*** INPUT DATA
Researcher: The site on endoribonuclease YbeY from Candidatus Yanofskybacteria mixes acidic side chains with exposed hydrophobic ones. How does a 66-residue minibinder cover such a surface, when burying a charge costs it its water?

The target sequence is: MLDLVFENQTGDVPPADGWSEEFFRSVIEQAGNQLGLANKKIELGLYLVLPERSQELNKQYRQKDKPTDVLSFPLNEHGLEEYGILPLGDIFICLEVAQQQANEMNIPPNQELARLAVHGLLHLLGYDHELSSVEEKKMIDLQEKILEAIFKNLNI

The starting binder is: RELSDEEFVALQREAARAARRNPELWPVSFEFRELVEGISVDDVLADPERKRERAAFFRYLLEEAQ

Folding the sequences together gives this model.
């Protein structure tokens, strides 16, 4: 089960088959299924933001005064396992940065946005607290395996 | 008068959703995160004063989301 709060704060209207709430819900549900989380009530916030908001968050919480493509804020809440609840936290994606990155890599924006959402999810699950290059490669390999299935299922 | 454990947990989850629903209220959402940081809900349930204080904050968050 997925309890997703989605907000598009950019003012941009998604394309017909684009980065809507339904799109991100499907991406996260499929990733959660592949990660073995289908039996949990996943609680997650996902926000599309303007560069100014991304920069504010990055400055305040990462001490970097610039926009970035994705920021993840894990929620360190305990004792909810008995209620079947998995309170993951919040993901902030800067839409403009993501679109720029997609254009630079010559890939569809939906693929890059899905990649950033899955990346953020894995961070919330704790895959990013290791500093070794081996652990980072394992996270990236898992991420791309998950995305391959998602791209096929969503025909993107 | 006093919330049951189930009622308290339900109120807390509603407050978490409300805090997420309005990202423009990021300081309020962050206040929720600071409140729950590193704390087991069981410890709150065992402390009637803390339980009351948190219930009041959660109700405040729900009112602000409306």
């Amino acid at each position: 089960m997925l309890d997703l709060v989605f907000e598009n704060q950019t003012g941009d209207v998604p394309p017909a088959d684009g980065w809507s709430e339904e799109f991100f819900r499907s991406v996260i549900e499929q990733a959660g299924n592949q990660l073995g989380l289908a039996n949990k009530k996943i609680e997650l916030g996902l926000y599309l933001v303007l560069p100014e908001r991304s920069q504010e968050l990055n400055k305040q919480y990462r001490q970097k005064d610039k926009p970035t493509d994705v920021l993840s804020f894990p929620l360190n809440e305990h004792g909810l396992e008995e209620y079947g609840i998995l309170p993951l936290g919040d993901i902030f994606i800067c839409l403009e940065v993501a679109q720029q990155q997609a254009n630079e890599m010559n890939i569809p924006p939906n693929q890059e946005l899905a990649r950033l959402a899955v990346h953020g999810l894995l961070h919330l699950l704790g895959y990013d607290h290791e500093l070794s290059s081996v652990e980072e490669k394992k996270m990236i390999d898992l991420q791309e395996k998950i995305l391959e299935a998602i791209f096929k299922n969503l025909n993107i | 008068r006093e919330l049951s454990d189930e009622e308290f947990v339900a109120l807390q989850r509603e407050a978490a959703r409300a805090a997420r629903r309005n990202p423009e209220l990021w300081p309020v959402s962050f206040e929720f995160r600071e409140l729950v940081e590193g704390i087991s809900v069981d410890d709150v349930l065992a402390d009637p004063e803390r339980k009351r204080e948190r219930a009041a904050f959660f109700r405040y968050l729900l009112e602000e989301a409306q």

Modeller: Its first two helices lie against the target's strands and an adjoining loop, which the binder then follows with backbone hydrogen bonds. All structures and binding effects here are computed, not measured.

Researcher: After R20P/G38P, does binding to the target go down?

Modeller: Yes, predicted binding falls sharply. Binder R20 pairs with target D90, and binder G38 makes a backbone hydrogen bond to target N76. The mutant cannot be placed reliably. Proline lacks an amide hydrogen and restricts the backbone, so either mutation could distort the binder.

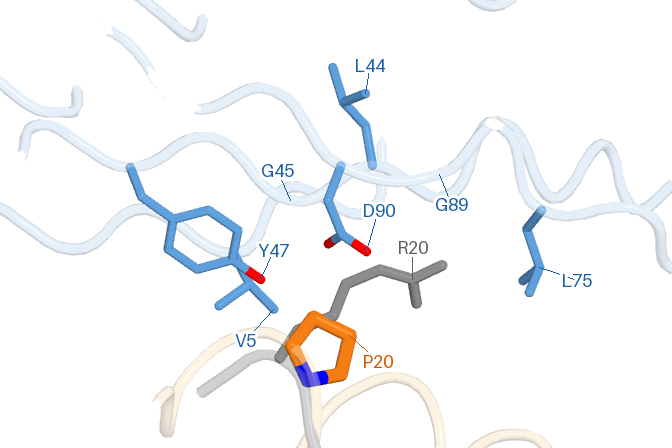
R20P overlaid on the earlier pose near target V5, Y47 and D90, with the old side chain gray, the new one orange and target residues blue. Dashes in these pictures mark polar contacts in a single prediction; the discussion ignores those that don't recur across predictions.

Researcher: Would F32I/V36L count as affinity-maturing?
******
### EXERCISE PROMPT
In the entries above, identify every line with the word "binding". Copy those lines.

### ANSWER BOX
Modeller: Its first two helices lie against the target's strands and an adjoining loop, which the binder then follows with backbone hydrogen bonds. All structures and binding effects here are computed, not measured.
Researcher: After R20P/G38P, does binding to the target go down?
Modeller: Yes, predicted binding falls sharply. Binder R20 pairs with target D90, and binder G38 makes a backbone hydrogen bond to target N76. The mutant cannot be placed reliably. Proline lacks an amide hydrogen and restricts the backbone, so either mutation could distort the binder.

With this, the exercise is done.